A rectangle has one vertex on the line $y=10-x, x>0$, another at the origin, one on the positive x-axis, and one on the positive y-axis. Express the area A of the rectangle as a function of x. Find the largest area A that can be enclosed by the rectangle. 

The below figure gives us the better illustration of the length of the side of the rectangle.

Using the formula for the area of rectangle is given by: 

$A=lw$

We can obtain an equation for the area of rectangle given by:

$$\begin{gathered} A=\left(x\right)\left(10-x\right) \\ A=-x^2+10x \end{gathered}$$

Notice that the quadratic equation has downward opening parabola, thus the vertex of the equation will gives us the maximum area of the rectangle .

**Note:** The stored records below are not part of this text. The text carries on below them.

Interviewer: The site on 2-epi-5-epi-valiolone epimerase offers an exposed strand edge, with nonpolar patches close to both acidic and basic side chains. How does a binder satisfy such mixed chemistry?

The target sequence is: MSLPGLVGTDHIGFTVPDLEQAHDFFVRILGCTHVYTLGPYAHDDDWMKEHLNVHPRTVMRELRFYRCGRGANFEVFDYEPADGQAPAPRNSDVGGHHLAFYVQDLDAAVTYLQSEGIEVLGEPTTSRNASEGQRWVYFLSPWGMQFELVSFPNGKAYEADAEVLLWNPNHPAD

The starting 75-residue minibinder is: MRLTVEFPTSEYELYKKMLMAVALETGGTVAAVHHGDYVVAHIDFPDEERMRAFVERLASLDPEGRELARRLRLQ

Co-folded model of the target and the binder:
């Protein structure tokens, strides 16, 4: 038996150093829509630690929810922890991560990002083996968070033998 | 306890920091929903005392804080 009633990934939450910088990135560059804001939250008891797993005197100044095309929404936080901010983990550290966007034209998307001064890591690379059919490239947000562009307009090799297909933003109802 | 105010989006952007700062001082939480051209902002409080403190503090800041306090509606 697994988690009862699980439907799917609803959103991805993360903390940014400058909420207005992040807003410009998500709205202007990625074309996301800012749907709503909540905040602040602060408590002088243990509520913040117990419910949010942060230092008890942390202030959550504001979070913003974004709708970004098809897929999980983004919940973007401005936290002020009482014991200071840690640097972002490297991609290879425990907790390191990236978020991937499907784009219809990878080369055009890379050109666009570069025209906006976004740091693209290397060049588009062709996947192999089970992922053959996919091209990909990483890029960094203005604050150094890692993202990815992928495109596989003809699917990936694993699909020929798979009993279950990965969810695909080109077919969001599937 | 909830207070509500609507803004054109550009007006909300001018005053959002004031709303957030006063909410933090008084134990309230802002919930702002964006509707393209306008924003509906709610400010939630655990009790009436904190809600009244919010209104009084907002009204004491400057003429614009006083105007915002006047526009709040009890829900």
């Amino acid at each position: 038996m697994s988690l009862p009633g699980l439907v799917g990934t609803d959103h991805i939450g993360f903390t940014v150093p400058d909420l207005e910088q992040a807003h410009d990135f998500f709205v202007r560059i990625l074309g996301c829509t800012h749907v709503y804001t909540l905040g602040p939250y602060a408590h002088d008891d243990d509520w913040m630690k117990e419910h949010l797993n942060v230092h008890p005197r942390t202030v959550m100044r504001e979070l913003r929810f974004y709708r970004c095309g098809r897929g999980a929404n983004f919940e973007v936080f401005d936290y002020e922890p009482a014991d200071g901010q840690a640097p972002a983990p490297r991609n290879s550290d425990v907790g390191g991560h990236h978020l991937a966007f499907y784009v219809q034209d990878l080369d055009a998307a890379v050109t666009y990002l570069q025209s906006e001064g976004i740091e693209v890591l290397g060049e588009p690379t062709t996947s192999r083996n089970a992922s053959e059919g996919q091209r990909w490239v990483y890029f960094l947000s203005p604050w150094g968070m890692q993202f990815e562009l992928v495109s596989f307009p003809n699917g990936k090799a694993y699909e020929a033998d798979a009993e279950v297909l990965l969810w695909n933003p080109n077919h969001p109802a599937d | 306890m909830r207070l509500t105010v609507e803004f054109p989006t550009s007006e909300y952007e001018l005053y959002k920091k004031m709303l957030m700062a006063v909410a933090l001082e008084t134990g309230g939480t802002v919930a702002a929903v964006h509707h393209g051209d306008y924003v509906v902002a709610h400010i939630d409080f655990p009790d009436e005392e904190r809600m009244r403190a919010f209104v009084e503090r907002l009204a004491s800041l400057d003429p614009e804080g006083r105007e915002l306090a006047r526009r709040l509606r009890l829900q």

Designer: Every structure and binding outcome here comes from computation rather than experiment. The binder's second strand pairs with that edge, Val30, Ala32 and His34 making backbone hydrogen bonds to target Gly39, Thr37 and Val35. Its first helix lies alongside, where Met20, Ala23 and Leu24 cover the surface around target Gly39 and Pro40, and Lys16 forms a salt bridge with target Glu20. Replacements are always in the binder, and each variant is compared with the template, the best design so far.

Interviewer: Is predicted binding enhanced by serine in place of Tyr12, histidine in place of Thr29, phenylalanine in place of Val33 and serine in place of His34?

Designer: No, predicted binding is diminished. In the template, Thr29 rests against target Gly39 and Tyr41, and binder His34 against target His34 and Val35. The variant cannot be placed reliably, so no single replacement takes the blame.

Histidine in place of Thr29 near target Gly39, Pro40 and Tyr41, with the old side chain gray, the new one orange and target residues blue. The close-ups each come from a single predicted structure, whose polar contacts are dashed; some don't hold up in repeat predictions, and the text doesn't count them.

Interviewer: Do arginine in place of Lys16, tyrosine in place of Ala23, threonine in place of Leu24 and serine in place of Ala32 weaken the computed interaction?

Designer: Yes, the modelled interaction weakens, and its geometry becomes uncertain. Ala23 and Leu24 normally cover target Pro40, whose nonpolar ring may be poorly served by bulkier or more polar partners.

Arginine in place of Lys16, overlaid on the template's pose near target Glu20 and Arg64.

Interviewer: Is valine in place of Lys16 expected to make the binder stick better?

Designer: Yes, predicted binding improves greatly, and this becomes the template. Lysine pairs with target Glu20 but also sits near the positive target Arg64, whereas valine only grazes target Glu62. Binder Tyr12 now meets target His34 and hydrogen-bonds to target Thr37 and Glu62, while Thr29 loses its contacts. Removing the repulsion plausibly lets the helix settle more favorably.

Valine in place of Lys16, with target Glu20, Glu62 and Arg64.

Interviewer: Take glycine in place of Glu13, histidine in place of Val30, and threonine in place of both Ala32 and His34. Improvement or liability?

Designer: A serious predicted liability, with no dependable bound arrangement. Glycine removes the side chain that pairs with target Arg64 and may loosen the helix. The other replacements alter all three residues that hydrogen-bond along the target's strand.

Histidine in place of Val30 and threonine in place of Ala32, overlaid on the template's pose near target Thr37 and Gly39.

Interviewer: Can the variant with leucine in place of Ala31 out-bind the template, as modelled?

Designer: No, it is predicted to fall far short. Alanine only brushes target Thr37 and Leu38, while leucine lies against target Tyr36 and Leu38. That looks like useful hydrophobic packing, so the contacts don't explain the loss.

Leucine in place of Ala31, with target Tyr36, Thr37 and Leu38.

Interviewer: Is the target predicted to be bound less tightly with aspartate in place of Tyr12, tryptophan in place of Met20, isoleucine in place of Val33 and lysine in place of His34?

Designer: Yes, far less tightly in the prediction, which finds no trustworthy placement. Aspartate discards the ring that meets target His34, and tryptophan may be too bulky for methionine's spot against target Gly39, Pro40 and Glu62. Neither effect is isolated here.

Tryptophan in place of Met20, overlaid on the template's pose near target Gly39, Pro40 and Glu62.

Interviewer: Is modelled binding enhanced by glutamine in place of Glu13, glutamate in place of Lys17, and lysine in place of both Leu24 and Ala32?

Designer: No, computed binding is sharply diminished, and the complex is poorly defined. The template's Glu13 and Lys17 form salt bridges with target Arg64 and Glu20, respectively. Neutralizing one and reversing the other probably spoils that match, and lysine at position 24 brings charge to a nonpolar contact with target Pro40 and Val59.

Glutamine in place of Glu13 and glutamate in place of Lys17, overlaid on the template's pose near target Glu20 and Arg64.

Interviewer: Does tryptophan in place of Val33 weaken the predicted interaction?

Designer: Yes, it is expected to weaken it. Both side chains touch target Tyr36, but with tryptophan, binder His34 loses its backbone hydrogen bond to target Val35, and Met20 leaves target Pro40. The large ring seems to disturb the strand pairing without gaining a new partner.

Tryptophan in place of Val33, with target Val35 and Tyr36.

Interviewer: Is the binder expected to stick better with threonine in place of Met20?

Let make use of the formula below to obtain the x-coordinates of the vertex:

$x=-\frac{b}{2a}$

where a and b are the coefficient of the equation in the form $a{x}^2+bx+x=0$.

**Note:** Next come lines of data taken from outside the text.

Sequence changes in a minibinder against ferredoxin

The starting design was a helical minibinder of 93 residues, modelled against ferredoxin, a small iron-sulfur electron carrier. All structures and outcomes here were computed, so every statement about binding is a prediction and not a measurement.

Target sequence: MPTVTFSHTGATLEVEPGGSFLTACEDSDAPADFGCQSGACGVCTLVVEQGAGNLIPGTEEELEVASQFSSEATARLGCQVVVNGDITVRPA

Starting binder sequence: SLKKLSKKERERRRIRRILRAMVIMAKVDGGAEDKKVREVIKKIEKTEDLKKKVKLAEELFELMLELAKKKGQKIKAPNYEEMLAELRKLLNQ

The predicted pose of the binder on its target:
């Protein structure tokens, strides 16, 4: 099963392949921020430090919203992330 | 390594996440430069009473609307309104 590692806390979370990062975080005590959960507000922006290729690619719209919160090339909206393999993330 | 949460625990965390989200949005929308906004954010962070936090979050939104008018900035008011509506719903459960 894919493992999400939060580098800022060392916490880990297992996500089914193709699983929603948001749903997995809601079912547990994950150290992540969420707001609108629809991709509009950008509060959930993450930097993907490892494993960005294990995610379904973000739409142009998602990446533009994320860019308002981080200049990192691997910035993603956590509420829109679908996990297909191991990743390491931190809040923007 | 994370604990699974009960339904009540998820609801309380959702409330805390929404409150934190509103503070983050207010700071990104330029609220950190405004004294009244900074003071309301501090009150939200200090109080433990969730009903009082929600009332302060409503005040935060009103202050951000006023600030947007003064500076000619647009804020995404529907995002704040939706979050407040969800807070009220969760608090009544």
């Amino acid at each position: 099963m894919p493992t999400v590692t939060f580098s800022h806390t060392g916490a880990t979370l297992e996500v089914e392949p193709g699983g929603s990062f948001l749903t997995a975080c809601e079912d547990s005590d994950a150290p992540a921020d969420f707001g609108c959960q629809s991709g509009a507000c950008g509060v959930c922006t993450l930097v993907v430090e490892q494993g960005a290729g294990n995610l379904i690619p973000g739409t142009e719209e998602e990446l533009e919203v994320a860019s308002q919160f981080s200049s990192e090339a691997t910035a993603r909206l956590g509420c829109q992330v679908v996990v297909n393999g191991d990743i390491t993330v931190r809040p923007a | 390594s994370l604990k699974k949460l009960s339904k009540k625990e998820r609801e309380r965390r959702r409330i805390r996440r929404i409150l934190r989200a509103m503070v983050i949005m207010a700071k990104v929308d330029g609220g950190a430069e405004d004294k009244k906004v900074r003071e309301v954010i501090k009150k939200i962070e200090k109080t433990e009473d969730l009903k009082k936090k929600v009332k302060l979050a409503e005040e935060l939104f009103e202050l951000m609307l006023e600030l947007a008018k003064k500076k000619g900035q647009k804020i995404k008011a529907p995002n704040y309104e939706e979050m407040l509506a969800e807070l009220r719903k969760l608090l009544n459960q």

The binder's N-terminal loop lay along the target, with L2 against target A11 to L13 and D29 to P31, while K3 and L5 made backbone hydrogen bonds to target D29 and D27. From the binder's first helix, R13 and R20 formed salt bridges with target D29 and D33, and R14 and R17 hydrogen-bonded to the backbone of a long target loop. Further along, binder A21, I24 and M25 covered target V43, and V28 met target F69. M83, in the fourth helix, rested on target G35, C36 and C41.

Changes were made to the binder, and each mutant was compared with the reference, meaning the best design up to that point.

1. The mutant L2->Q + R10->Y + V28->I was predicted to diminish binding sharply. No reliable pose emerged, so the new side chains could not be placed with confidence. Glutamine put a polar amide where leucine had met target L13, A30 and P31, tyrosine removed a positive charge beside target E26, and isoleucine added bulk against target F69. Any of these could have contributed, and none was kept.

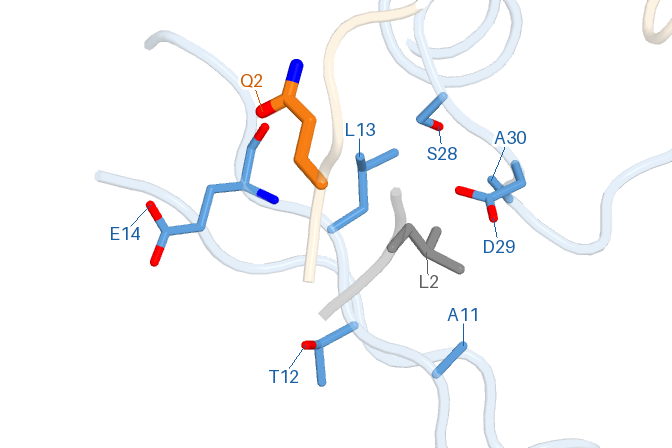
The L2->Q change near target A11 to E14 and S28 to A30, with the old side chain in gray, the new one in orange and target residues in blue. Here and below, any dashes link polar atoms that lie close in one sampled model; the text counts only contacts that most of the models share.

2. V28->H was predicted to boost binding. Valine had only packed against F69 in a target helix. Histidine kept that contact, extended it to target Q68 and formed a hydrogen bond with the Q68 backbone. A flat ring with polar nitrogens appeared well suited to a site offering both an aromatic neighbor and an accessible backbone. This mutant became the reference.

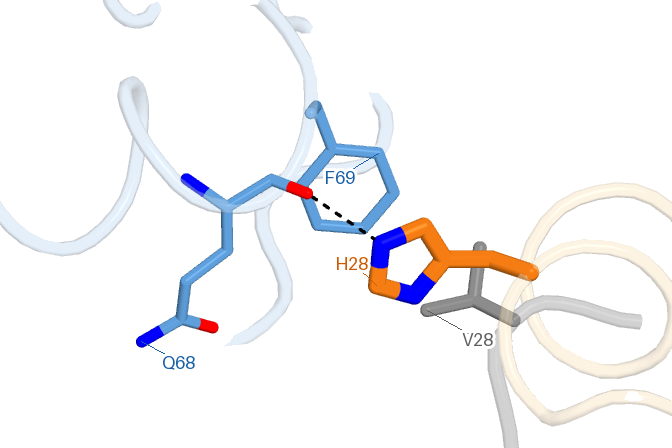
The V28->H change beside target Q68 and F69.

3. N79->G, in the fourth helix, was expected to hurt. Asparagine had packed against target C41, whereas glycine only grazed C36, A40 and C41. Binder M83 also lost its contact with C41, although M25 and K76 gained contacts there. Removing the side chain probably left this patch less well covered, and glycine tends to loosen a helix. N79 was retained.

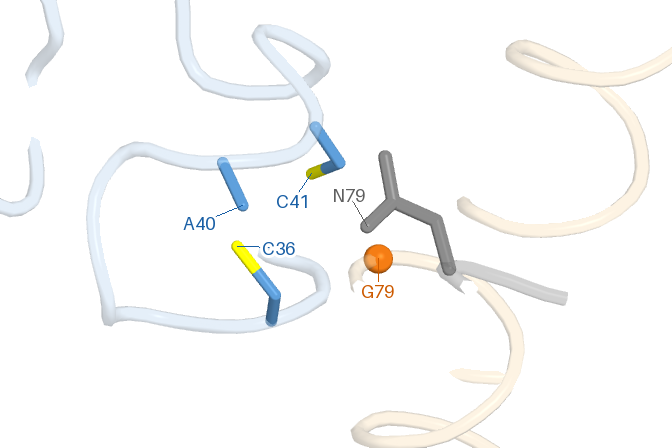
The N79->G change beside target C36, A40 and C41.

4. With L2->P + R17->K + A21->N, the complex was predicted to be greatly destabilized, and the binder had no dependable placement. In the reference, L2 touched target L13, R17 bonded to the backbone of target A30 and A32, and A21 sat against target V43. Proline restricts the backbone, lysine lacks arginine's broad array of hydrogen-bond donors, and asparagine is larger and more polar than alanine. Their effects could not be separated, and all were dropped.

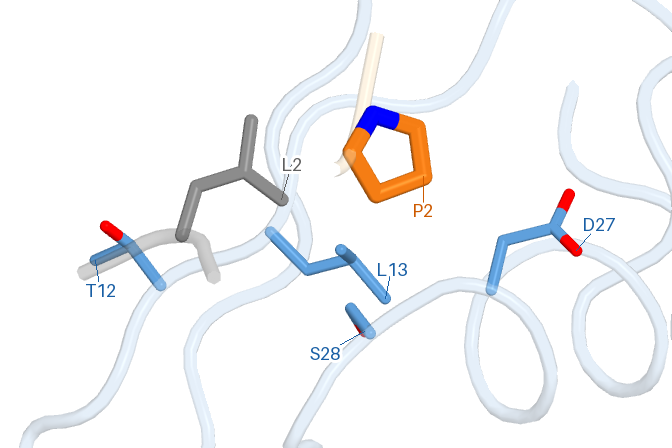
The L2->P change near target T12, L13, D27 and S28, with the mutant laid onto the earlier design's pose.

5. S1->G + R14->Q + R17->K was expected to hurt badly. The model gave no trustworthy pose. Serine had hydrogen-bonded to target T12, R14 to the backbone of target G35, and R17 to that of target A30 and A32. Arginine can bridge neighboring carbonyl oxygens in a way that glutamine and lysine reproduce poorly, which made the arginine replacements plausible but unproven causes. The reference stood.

Substitute $a=-1 \mathrm{and} b=10$to the equation above to obtain the x-coordinate of the vertex:

$x=-\frac{10}{2\left(-1\right)}=5$

So, when $x=5$ the maximum area is obtained.

Now, substitute $x=5$ to the equation for area to get the maximum area that can be enclosed:

$$\begin{gathered} A=-x^2+10x \\ A=-{\left(5\right)}^2+10\left(5\right) \\ A=-25+50 \\ A=25 {\mathrm{unit}}^2 \end{gathered}$$

Therefore, the maximum area that can be enclosed is 25 square units.